Sejarah Hamid Roesdi
Hamid Roesdi dikenang sebagai sosok
pahlawan tiga masa, yaitu masa penjajahan Belanda, Jepang dan Kemerdekaan yang
sangat konsisten memperjuangkan hak-hak rakyat. Beliau lahir pada hari Senin
Pon 1911 di Desa Sumbermanjing Kulon, Pagak, Malang Selatan. Pada masa
penjajahan Belanda, Hamid Roesdi sangat aktif di bidang kepanduan dan tergabung
dalam 'Pandu Ansor' karena beliau juga seorang guru agama sekaligus staf Partai
NU. Beberapa tahun kemudian bekerja di Malang sebagai seorang sopir di penjara
Besar Malang (Lowokwaru). Pada tanggal 8 Maret 1942 Jepang memasuki kota Malang
dan mulai memerintahkan membuat barisan Heiho, Seinedan, Keibodan dan
Djibakutai sekaligus melakukan tekanan fisik pada rakyat.
Melihat situasi itu, Hamid Roesdi
keluar dari pekerjaannya dan mulai membela nasib rakyat dengan menyusup ke PETA
(Pembela Tanah Air) tahun 1943 yang dibentuk atas usul Gatot Mangkupraja dan
ditugaskan di Malang dengan pangkat Sudanco (Letnan I).

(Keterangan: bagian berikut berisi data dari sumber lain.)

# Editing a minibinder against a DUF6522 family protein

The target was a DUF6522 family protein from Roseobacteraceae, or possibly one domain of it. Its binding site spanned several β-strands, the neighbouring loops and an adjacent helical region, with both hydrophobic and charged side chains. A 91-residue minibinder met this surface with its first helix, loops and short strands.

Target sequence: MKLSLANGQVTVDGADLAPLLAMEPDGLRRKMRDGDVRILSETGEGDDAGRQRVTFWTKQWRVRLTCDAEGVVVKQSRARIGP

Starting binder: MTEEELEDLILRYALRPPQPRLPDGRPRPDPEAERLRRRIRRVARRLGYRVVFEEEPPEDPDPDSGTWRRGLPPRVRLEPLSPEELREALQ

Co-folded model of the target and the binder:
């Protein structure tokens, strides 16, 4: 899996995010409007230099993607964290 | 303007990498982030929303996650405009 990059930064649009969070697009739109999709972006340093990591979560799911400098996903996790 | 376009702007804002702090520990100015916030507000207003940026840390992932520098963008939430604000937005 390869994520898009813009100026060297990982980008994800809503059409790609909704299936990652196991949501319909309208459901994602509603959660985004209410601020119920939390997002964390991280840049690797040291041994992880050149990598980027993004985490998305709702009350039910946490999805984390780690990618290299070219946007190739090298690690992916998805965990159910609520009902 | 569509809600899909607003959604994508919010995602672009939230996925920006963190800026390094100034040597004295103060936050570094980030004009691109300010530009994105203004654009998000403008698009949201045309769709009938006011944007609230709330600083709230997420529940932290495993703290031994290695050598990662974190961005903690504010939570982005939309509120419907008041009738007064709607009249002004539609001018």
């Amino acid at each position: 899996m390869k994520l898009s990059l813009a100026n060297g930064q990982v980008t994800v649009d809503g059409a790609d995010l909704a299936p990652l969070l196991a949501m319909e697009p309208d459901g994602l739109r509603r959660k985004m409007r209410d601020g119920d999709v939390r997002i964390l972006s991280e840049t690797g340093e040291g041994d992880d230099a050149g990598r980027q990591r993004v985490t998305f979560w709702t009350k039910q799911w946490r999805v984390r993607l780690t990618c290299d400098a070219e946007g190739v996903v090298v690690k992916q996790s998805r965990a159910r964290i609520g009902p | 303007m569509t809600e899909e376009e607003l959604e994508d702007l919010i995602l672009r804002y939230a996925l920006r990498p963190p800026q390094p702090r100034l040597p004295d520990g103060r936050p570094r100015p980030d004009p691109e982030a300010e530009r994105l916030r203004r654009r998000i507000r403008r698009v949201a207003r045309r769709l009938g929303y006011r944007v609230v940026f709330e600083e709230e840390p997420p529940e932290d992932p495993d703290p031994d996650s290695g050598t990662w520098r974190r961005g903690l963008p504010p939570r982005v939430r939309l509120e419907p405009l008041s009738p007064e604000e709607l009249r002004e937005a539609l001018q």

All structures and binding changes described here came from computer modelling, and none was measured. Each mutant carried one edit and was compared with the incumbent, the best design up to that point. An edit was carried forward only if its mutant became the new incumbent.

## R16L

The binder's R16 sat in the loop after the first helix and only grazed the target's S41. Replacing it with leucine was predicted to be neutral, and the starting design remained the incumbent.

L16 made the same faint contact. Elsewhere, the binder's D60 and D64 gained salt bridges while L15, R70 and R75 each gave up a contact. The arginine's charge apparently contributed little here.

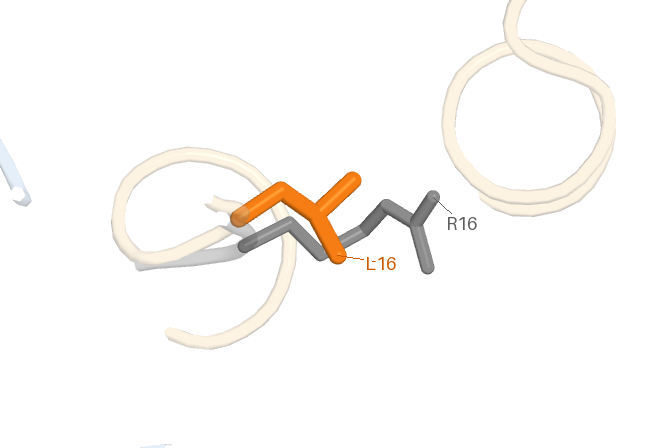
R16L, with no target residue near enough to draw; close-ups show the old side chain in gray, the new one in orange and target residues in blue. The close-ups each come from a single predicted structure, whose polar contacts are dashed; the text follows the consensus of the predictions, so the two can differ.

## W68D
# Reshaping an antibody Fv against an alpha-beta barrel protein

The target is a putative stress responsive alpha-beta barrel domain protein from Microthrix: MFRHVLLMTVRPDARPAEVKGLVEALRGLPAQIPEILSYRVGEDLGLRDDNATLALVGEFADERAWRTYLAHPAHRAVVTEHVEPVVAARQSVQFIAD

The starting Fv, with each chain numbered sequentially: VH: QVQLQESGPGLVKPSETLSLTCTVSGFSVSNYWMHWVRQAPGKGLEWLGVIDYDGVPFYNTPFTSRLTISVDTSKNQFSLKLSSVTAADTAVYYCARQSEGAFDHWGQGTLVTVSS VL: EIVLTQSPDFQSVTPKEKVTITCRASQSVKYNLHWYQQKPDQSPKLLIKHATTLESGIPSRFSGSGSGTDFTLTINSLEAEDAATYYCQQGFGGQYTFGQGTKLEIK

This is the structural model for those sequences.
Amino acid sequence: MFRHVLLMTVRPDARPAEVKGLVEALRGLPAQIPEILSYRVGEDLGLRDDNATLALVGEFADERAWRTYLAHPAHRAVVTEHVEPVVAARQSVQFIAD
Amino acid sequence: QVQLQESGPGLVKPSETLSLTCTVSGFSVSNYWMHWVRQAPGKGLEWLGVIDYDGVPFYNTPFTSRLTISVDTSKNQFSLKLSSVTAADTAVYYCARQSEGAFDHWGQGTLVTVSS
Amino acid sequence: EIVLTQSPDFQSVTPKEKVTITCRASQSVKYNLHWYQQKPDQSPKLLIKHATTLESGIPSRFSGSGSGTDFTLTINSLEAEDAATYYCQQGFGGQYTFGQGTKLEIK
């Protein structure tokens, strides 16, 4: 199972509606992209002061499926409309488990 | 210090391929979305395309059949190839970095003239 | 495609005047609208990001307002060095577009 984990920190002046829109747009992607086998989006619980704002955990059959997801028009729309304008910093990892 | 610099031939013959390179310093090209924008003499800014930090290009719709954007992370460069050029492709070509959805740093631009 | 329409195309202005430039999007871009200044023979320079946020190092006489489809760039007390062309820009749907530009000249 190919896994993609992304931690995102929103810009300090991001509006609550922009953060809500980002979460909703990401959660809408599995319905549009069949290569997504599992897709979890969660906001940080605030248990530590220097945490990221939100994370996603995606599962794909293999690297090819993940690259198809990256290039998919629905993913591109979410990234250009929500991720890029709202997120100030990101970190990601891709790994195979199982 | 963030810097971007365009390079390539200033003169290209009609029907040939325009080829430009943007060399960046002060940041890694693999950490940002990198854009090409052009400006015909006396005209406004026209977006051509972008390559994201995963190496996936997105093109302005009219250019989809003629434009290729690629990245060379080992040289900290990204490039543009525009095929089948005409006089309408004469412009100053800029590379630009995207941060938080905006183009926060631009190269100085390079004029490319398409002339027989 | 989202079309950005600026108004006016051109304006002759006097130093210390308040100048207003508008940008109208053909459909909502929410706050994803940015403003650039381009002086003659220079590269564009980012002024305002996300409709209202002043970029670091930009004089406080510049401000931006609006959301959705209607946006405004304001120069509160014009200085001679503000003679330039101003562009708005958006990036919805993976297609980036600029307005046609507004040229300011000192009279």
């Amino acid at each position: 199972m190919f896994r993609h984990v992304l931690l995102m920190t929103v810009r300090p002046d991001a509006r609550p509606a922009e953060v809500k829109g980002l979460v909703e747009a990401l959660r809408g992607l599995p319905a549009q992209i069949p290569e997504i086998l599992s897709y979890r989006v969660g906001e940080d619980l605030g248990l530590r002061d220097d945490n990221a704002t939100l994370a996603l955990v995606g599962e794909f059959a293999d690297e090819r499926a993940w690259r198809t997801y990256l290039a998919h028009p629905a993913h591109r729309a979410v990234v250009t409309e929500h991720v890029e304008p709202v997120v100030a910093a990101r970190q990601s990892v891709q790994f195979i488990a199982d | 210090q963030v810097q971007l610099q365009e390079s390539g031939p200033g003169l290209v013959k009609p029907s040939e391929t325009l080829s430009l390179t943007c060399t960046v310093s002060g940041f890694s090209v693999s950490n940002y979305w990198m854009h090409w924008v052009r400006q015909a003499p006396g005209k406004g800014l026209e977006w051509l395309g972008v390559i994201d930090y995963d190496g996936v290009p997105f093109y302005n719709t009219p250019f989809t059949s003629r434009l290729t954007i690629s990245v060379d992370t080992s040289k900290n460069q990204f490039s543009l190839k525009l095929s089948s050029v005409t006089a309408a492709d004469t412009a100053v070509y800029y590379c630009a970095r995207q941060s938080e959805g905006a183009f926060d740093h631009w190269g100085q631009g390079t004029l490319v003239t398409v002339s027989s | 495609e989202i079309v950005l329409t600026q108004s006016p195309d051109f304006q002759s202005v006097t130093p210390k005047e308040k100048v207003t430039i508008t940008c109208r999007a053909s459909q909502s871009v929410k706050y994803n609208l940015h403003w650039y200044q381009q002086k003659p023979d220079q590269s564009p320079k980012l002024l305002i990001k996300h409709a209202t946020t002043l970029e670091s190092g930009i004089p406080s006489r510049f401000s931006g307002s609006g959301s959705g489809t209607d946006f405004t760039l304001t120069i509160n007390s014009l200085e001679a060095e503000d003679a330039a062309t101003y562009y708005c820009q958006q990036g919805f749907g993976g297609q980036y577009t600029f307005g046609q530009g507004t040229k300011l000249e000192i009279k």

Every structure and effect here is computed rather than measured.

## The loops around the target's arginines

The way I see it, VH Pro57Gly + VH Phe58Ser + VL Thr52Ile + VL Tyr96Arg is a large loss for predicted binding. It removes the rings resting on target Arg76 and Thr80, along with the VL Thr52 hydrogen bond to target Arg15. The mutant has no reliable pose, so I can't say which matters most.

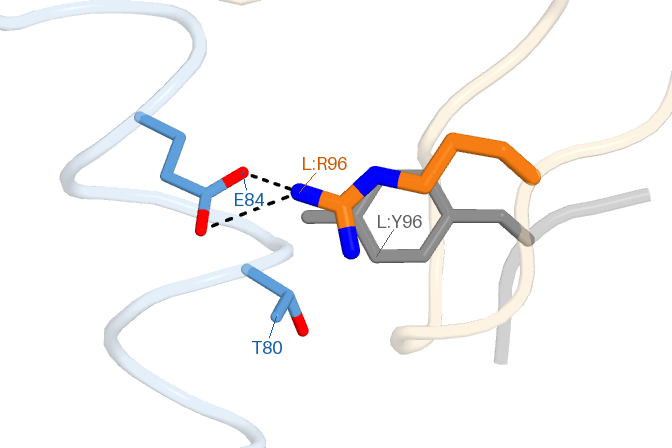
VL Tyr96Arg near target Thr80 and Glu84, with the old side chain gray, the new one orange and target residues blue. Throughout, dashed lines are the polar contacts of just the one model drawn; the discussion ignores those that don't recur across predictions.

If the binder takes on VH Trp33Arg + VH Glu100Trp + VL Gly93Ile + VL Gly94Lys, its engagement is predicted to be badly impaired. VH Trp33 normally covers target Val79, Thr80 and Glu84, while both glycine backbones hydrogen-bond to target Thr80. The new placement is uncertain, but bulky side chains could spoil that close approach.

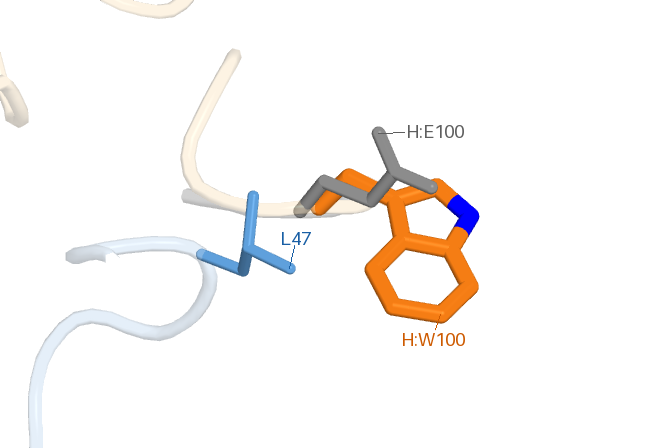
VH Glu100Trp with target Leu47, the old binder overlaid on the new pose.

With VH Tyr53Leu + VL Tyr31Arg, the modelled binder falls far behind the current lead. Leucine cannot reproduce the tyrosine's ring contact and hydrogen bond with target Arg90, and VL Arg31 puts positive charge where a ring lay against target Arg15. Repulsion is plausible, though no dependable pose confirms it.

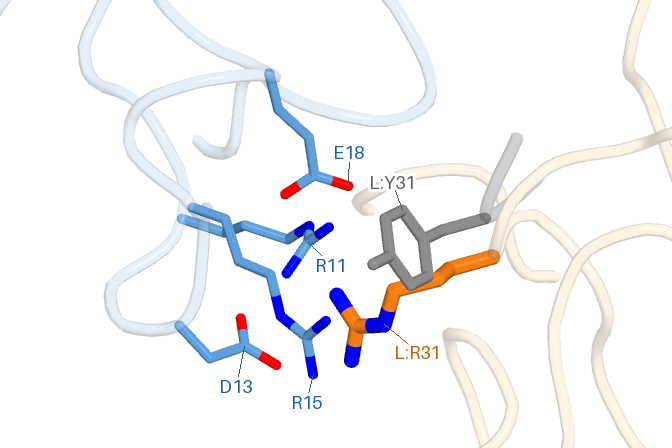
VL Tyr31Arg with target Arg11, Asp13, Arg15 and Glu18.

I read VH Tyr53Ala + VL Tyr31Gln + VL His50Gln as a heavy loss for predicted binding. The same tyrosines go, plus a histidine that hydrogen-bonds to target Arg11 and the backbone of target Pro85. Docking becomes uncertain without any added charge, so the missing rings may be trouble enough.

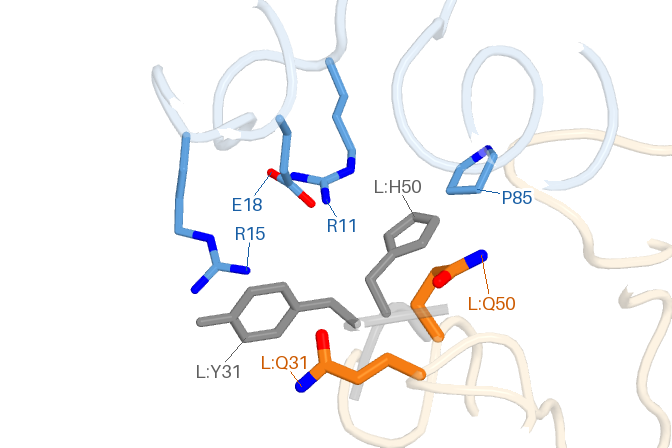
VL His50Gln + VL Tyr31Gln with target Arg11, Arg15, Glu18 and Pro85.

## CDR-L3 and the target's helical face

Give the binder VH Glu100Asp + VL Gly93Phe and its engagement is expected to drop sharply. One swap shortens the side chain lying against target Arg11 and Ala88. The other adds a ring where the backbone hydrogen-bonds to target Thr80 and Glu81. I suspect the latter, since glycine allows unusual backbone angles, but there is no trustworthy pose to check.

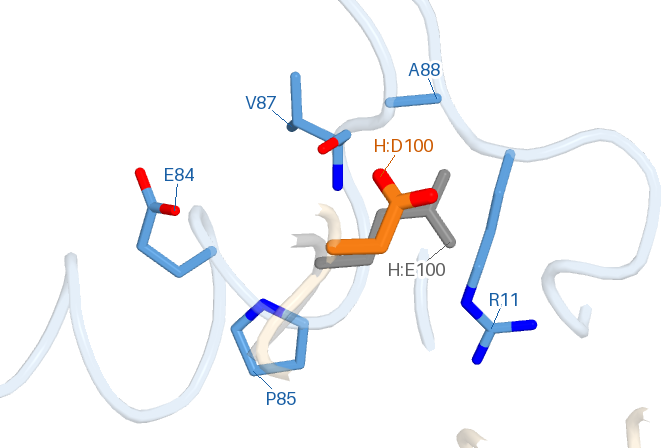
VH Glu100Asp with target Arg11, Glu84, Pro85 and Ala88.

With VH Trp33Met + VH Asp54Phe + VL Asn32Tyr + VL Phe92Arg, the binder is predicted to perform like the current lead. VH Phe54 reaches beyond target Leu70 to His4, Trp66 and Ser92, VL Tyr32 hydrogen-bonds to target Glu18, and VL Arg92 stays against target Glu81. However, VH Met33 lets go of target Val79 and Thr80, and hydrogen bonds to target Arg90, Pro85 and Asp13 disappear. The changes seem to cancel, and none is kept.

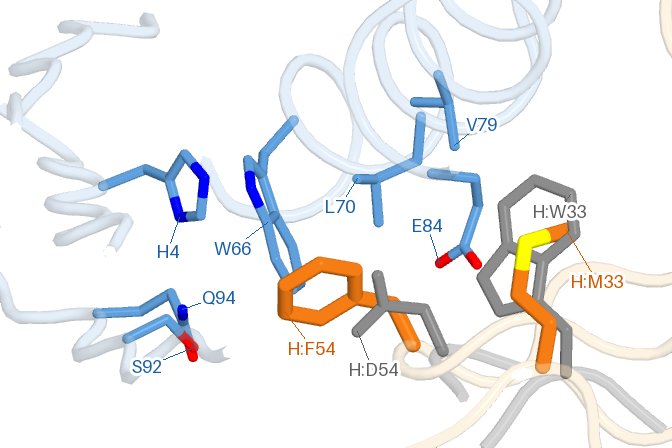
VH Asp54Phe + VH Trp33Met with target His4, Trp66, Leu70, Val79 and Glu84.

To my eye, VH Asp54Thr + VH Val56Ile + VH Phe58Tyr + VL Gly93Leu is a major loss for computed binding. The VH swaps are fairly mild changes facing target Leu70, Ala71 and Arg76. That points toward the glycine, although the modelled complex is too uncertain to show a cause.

Selain berlatih
militer, ia juga sibuk mempersiapkan laskar rakyat untuk menentang Jepang
sendiri. Pada malam hari tanggak 3 September 1945 diumumkan daerah karesidenan
Surabaya masuk wilayah RI, Hamid Roesdi mulai melucuti tentara Jepang di
Malang. Pada tahun 1946 Hamid Roesdi menjabat sebagai perwira Staf Divisi VII
Suropati dengan pangkat Mayor dan bertempat tinggal di Jl. Semeru (sekarang
Bank Permata).
Karena dianggap berhasil dalam
menangani pelucutan senjata Jepang, kemudian Hamid Roesdi diangkat sebagai
komandan Batalyon I Resimen Infanteri 38 Jawa Barat dan menyelesaikan
pertempuran di sana dengan sukses. Sekembalinya dari Jawa Barat beliau dinaikkan
pangkatnya dari Letnan Kolonel menjadi Komandan Pertahanan daerah Malang di
Pandaan-Pasuruan.
Pada Clash I 1947 Hamid Roesdi
dengan gigih memimpin pasukan mempertahankan Kota Malang dari tentara Belanda.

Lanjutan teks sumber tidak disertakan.